Amid the challenges, however, are major achievements that are worth mentioning.

Ghana has made strides in tackling maternal mortality, as well as providing access to improved drinking water services and electricity.

Tanzania has made progress towards reducing inequalities, providing education and setting up climate action interventions.

"The DRC made very significant progress on a number of areas," pointed out Grant Leaity, UNICEF's representative in the Democratic Republic of the Congo.

"The number of under-five mortalities has reduced by half to 70 under-five mortalities per 1,000 live births from 2013 to 2018. We also saw the government of DRC very committed to the reduction of multi-dimensional poverty, and building a social protection system."

But despite these achievements, Pheko was critical that the SDGs "promote a very universal agenda which is really good by global north interests," but fetishized countries that failed to meet SDG standards without considering individual starting points.

According to Pheko, the problem is the "neoliberal and colonial context as to how certain regions and countries came to be supposedly 'underdeveloped' and 'developed'."

"There's a correlation between the two," Pheko pointed out. "The extraction from the Global South versus the so-called prosperity of the global North, the slave trade, colonialism, apartheid and so on. And then how the global economic architecture continues to support these extractives."

It takes more than money

Aid agencies and the UN emphasized that there is a massive requirement to increase funding for education, healthcare and agriculture -- not to mention a need to invest in basic services, clean energy and digital transition.

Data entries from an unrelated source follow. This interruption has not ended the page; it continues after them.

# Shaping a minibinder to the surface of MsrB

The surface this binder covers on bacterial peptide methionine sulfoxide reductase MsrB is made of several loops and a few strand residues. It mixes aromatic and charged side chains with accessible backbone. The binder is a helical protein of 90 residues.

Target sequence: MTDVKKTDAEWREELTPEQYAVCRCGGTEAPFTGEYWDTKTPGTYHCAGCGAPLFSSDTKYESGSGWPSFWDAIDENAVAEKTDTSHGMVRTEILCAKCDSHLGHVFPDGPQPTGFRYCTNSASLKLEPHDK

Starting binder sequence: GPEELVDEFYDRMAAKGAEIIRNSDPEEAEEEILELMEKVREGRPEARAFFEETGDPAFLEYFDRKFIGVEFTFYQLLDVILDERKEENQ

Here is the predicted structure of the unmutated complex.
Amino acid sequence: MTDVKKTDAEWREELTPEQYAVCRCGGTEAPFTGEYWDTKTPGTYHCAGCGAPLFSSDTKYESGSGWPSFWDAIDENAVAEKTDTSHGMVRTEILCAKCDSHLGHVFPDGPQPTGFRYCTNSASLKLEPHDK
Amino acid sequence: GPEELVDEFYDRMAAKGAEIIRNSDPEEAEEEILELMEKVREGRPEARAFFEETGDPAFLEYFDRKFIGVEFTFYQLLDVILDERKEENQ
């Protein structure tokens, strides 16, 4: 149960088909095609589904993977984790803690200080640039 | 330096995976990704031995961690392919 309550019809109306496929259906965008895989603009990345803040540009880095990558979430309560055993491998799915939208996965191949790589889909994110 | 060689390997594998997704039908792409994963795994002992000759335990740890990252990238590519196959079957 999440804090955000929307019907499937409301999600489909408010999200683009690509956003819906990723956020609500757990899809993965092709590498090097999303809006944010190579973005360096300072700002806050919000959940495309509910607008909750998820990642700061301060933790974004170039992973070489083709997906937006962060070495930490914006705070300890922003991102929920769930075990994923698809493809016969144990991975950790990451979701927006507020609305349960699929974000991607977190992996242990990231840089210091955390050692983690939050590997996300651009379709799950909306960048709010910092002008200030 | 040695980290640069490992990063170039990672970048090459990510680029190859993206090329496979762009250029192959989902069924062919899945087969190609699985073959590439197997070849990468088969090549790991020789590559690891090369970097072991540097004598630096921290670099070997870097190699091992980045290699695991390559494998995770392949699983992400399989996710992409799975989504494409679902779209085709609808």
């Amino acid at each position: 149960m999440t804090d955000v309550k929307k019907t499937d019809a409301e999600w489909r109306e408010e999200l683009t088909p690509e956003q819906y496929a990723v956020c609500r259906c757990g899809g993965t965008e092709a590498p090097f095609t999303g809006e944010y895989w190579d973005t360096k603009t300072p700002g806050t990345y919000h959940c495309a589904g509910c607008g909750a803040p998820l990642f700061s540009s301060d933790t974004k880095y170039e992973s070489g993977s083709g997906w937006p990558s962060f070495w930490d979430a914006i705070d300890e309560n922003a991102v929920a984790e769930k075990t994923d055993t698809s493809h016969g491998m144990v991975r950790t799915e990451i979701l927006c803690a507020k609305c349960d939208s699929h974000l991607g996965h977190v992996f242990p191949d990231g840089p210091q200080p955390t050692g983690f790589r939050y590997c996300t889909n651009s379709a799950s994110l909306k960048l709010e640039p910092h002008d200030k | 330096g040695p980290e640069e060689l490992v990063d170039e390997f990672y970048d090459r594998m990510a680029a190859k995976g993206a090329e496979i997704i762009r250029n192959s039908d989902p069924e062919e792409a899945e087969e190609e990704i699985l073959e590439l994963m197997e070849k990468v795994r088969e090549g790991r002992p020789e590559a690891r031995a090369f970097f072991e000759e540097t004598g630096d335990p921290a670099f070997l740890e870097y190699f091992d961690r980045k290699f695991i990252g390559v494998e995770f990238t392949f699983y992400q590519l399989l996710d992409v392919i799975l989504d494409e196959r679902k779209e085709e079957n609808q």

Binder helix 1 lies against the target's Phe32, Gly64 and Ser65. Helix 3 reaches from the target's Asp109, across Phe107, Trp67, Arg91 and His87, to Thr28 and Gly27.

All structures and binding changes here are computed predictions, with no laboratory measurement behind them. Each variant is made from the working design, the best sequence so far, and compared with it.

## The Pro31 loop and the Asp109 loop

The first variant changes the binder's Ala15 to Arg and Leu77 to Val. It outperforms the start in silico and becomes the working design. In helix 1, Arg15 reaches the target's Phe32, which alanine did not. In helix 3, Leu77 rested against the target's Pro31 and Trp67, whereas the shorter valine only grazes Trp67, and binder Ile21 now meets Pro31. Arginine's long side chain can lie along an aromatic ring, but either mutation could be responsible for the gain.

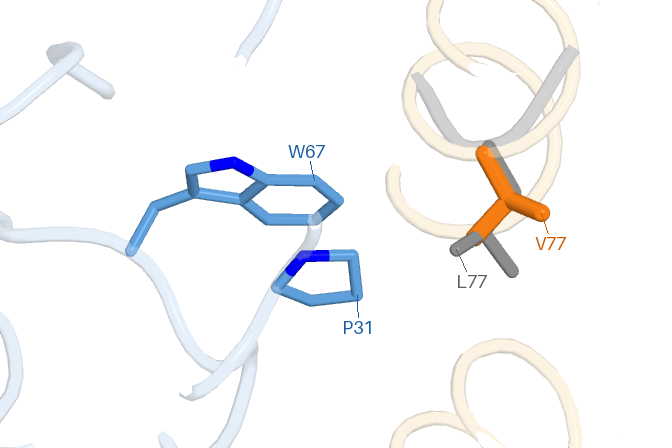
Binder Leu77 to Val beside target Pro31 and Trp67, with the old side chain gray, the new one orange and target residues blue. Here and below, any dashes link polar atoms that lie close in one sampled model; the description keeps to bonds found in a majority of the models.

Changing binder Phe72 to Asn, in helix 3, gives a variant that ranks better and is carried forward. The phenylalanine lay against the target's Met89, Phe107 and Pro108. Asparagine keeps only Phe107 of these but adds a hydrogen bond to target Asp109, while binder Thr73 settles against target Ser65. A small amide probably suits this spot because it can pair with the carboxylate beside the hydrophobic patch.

Africa needs about $194 billion (€182 billion) annually to achieve the SDGs by 2030, according to the African Union Commission and the OECD.

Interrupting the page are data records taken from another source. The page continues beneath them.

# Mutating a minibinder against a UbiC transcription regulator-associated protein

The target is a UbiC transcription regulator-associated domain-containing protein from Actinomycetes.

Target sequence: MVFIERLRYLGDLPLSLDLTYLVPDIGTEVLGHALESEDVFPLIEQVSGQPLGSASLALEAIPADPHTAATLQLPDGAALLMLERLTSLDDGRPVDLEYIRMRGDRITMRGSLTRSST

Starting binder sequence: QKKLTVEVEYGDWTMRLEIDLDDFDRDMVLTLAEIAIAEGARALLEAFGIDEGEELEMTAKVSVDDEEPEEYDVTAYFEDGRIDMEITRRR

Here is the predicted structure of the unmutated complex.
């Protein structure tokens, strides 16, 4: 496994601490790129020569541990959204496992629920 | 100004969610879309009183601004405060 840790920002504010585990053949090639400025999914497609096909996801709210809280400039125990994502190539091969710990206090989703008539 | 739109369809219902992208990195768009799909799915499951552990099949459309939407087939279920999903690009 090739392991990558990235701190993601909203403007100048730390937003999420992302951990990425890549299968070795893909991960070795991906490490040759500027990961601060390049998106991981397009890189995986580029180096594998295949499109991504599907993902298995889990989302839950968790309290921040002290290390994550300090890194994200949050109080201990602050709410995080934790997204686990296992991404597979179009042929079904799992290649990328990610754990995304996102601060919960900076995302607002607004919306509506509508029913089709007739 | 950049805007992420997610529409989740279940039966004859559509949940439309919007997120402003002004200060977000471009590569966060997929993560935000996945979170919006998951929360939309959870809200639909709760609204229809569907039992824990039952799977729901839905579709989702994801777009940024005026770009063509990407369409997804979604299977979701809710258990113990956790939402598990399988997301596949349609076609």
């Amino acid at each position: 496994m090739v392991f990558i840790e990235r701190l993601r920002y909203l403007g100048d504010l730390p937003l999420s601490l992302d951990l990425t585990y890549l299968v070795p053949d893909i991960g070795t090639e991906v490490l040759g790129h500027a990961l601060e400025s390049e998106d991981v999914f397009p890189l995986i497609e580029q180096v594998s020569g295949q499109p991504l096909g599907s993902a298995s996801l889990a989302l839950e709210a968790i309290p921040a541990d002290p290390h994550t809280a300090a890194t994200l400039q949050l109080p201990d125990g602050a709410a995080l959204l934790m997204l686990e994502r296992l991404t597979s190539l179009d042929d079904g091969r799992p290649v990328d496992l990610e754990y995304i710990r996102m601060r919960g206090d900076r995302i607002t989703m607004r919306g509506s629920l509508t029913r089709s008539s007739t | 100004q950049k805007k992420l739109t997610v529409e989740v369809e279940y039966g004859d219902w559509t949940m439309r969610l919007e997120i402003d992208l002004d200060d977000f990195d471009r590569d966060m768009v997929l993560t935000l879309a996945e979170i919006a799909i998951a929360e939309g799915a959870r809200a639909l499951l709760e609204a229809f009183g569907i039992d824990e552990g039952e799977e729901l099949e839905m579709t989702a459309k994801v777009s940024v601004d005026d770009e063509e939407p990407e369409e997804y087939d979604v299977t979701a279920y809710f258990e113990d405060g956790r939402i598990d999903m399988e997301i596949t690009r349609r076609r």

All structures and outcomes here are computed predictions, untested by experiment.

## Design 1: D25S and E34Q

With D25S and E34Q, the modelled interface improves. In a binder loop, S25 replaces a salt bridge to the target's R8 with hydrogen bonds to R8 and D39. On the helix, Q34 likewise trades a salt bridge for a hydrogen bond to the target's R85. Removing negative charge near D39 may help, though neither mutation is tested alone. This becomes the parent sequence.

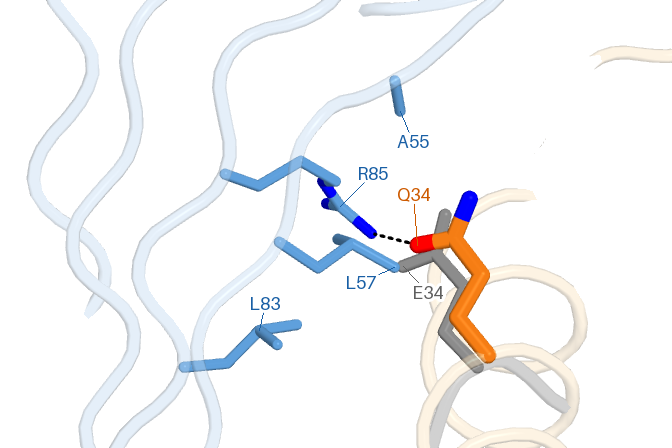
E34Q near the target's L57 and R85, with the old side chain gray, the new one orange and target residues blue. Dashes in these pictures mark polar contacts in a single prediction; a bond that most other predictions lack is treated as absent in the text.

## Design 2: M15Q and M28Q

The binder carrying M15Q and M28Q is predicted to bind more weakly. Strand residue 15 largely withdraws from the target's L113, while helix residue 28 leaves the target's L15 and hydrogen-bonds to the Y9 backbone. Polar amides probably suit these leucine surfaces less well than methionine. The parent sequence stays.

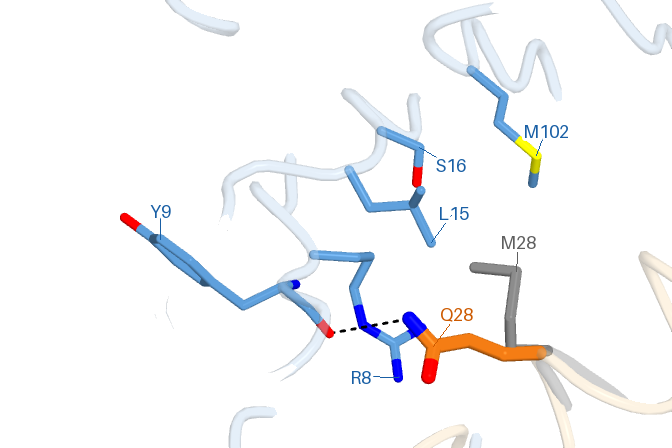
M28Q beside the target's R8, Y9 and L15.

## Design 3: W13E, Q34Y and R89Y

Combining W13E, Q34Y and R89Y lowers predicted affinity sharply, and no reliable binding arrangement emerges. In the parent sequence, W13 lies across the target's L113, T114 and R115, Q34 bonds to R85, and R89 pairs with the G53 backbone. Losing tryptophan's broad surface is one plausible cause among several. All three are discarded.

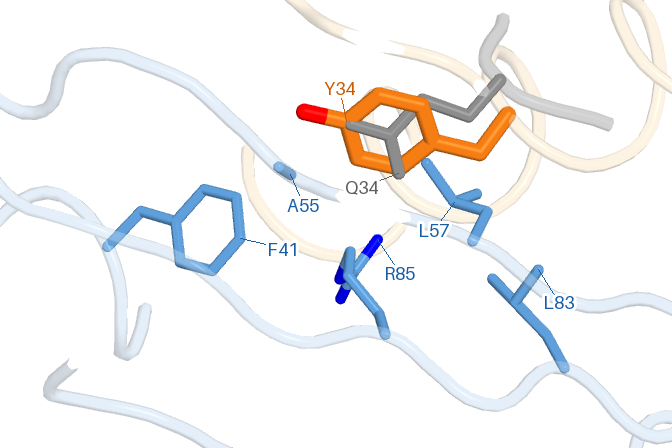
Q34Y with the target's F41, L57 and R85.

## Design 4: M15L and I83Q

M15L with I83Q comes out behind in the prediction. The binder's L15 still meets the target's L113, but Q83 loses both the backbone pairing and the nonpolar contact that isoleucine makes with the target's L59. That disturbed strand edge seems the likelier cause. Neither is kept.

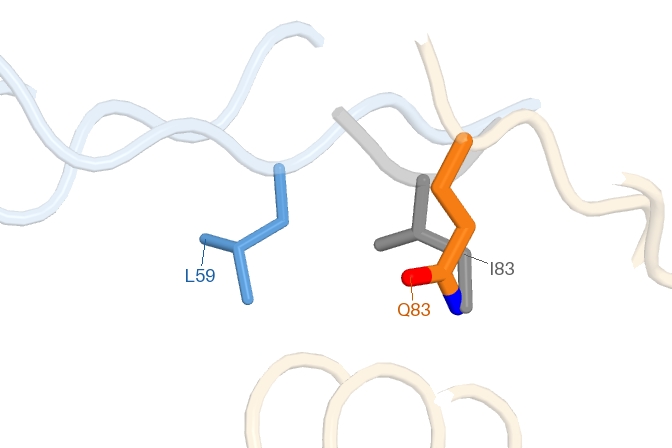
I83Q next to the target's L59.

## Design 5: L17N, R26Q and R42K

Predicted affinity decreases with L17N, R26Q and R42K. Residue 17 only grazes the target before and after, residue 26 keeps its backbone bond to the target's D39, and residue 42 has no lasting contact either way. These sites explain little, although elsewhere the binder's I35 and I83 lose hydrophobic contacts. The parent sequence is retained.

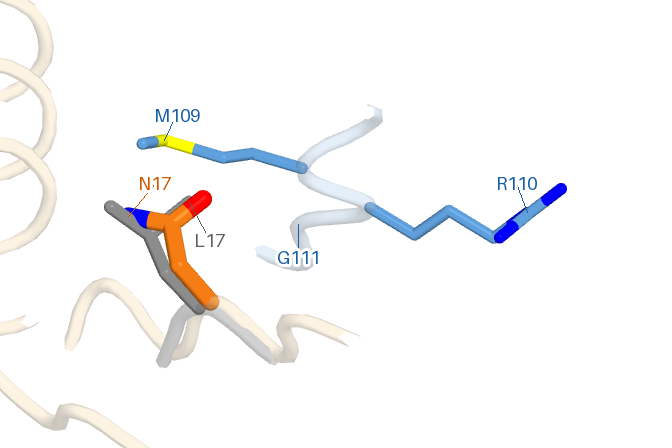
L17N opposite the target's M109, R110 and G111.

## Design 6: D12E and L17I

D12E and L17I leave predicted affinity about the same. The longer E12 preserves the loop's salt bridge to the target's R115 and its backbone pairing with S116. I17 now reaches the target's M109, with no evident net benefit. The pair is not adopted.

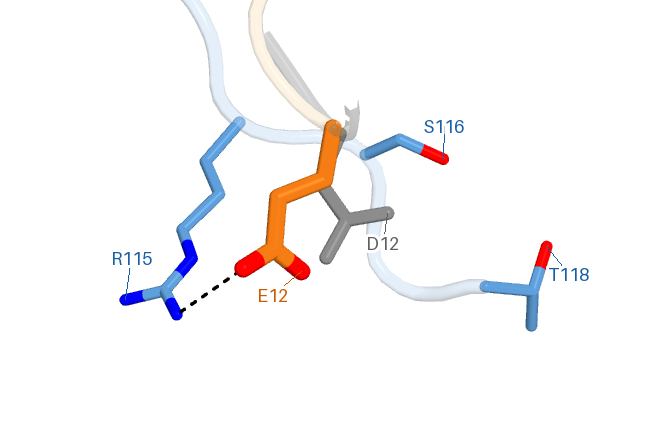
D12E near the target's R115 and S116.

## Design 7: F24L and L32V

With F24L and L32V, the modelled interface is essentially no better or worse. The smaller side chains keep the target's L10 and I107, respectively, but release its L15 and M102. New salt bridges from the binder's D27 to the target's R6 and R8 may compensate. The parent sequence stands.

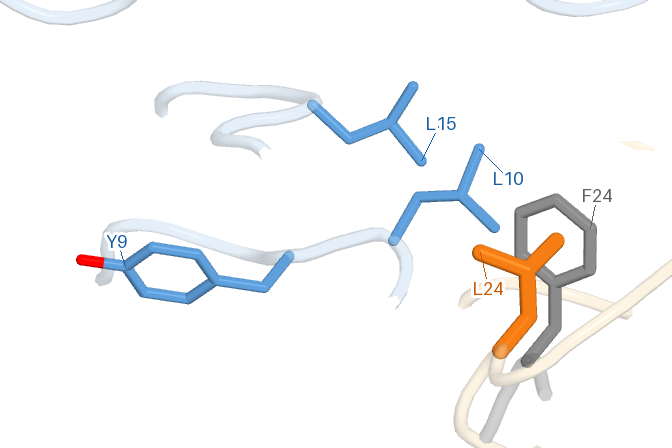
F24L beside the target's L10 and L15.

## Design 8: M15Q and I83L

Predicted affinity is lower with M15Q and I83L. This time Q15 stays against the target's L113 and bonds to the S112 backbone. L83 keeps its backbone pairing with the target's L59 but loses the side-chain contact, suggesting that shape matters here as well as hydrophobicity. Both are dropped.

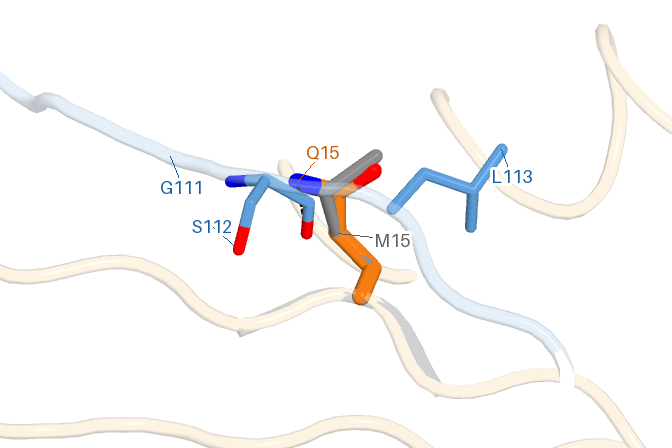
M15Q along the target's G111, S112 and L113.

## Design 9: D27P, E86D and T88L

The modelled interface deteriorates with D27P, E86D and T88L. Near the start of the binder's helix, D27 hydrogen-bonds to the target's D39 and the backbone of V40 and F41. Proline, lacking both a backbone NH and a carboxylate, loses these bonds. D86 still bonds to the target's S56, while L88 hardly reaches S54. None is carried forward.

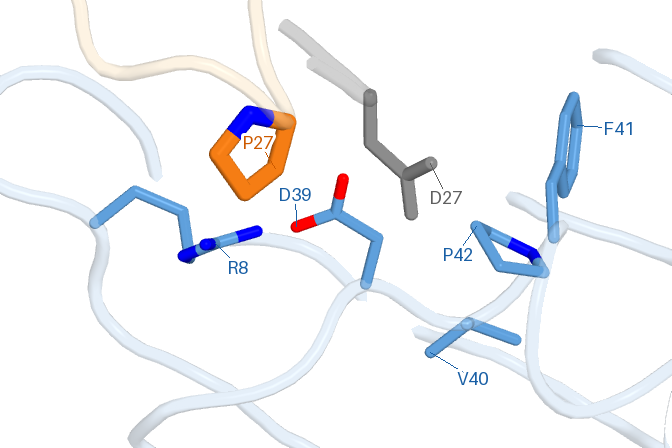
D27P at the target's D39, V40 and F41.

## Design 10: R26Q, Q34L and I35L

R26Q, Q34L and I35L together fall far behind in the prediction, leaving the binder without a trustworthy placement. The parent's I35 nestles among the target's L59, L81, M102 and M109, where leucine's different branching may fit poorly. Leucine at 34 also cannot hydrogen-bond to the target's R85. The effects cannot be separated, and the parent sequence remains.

"We need to rethink trade relationships which make it difficult for African countries to trade finished products rather than exporting raw products which are then ironically sent back to us," suggested Pheko.

Also required is a conversation around debt forgiveness and "redistribution of benefits, wealth and resources from the global north to the Global South, including reparations and a more reparative solidarity approach," added Pheko.

Aside from protecting the environment to minimize the impact of climate change, Leaity pointed out the importance of ending the conflict.

"We need peace. We need the 1.6 million internally displaced people in DRC to go back home," Leaity said.

"If we find a political solution to the conflict in the east, that will provide the favorable conditions to getting back to the pre-pandemic trajectory of improvement towards SDGs."

Back in the east of Congo, Noëlla Ngezabera and thousands of others fleeing the violence hope for nothing else. But the dream of peace seems far away. Ngezabera feels forgotten -- and considers drastic measures.

"It leaves us to ponder if it might be preferable to return to our villages and coexist with the rebels. But our government seems to care less about our situation."